▶ [Exercise data]
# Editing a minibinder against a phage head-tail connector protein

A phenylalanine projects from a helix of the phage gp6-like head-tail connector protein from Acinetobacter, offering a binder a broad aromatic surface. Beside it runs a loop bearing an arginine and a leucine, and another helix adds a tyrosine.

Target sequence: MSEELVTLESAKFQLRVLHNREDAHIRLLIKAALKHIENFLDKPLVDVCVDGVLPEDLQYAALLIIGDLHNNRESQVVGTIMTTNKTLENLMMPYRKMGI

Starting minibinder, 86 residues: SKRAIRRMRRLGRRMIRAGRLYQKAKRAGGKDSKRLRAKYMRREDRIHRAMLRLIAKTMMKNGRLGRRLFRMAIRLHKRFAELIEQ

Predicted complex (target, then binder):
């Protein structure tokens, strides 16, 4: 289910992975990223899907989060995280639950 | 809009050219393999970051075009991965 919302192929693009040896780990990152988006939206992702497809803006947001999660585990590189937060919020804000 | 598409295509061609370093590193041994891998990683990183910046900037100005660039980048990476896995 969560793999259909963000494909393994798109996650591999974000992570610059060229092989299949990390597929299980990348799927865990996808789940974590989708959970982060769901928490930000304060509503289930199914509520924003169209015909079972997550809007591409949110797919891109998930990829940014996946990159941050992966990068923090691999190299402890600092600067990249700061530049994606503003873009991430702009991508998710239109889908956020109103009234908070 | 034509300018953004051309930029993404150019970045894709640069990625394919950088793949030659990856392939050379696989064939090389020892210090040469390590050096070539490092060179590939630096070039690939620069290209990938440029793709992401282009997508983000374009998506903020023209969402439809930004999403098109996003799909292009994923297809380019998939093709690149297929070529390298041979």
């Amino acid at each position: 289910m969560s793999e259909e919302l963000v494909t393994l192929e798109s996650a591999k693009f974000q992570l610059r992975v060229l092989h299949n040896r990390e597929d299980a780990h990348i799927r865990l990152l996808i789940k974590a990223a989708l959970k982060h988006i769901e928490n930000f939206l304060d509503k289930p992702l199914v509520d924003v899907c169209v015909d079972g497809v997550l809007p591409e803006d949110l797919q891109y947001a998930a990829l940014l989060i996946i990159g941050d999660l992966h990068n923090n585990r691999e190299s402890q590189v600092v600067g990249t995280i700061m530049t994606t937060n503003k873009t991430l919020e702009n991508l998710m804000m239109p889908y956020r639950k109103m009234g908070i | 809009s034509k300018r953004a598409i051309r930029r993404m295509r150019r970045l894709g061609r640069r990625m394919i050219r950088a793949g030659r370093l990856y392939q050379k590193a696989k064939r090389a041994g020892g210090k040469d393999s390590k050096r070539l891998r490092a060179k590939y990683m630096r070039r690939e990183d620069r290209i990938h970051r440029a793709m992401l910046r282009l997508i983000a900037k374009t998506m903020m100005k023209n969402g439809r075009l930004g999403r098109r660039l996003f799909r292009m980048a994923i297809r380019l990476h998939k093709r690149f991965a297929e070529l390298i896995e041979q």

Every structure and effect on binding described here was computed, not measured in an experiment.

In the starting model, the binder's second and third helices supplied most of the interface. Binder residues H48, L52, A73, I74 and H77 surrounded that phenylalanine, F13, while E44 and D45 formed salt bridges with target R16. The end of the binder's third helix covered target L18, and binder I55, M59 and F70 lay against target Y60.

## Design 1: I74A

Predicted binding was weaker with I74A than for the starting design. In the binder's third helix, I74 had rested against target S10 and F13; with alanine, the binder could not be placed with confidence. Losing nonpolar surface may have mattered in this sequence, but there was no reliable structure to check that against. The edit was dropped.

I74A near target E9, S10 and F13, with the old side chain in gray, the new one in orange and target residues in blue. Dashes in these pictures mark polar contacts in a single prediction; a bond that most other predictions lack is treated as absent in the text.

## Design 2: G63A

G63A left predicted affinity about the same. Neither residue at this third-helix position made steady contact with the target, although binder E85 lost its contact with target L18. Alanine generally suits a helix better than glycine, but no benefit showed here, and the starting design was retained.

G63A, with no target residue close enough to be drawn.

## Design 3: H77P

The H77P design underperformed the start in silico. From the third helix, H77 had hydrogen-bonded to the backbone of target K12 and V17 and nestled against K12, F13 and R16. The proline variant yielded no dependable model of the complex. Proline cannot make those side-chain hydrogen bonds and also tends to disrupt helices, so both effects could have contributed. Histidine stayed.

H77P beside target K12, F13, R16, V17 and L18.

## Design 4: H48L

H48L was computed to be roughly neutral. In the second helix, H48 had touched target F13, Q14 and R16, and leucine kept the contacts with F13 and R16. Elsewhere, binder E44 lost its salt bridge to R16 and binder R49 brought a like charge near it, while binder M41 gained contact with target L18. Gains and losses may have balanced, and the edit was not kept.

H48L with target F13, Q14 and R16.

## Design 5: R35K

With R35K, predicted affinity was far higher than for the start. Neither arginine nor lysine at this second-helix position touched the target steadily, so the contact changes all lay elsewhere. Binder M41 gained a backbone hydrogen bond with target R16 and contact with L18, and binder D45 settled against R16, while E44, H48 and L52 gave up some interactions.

▶ [Try it]
Print, exactly as given, the lines from the one with "## Design 5: R35K" through the last line of the material above, and no others.

▶ [Solution]
## Design 5: R35K

With R35K, predicted affinity was far higher than for the start. Neither arginine nor lysine at this second-helix position touched the target steadily, so the contact changes all lay elsewhere. Binder M41 gained a backbone hydrogen bond with target R16 and contact with L18, and binder D45 settled against R16, while E44, H48 and L52 gave up some interactions.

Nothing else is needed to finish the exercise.